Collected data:
· · · · · · ·
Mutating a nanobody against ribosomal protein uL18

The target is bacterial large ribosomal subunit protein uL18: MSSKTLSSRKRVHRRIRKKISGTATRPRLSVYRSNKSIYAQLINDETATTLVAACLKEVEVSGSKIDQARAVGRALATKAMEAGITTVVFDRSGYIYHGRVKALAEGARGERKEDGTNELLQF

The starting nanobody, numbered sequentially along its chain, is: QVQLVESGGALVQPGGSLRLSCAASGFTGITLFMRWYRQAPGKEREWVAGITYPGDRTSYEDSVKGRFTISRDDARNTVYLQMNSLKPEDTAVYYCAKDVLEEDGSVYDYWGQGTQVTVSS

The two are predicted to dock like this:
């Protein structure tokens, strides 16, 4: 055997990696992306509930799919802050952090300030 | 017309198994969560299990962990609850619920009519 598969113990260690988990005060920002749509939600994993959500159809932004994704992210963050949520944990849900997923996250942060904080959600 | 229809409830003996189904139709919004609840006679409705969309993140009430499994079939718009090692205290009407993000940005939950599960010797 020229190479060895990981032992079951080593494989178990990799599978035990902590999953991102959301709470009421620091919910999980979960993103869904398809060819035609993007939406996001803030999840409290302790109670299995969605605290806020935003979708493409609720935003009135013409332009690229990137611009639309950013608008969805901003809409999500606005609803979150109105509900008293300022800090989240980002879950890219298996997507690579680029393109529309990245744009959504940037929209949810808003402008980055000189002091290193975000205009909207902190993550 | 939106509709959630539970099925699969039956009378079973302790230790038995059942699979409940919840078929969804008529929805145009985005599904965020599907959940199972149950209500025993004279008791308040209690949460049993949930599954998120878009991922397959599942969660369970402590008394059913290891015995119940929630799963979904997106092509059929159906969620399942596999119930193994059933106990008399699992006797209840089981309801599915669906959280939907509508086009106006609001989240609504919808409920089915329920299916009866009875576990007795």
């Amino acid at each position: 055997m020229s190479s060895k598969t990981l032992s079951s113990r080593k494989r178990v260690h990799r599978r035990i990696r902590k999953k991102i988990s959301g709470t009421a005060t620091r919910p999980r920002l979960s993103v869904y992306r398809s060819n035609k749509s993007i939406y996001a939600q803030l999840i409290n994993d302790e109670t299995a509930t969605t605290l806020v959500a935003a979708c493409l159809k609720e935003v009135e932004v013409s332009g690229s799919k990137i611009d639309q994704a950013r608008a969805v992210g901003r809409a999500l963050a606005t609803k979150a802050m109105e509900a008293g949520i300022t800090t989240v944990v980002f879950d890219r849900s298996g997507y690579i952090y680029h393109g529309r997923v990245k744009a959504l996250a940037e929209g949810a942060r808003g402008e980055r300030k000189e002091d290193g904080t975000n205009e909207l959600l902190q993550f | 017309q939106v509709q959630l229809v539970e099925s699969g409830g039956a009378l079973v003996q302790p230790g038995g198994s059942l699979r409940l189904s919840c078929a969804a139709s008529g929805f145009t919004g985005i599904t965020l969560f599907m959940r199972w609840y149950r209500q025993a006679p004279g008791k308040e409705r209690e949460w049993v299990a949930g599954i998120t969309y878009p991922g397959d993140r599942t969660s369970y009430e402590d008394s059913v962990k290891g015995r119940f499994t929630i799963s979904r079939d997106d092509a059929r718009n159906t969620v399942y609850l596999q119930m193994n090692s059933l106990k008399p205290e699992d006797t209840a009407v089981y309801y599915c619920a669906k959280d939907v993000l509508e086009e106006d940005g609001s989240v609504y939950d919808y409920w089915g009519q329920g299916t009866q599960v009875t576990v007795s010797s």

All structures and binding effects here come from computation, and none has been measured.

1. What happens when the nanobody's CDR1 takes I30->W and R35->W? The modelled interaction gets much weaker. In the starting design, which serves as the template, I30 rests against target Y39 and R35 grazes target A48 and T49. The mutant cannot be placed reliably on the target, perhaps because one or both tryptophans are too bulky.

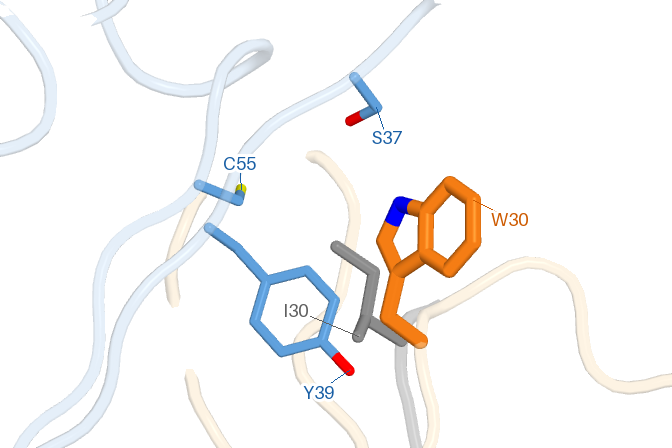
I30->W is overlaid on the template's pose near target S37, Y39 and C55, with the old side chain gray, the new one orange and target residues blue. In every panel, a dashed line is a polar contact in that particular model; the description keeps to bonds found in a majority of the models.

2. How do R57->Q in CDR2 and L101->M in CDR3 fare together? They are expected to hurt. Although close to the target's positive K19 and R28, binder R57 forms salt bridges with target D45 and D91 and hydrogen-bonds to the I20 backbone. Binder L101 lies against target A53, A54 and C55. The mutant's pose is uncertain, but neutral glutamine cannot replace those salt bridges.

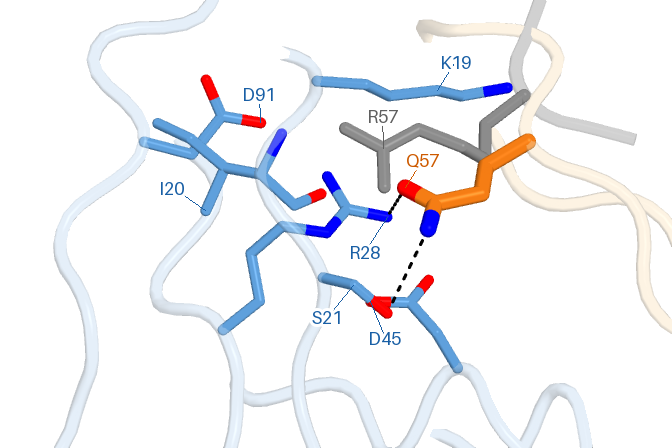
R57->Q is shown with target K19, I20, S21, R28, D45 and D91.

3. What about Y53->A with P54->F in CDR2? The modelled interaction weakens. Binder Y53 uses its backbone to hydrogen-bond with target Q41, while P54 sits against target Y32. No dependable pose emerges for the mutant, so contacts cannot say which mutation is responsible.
· · · · · · ·
If a line of the entries holds the word "ribosomal", copy it out.

Solution for this problem –
Mutating a nanobody against ribosomal protein uL18
The target is bacterial large ribosomal subunit protein uL18: MSSKTLSSRKRVHRRIRKKISGTATRPRLSVYRSNKSIYAQLINDETATTLVAACLKEVEVSGSKIDQARAVGRALATKAMEAGITTVVFDRSGYIYHGRVKALAEGARGERKEDGTNELLQF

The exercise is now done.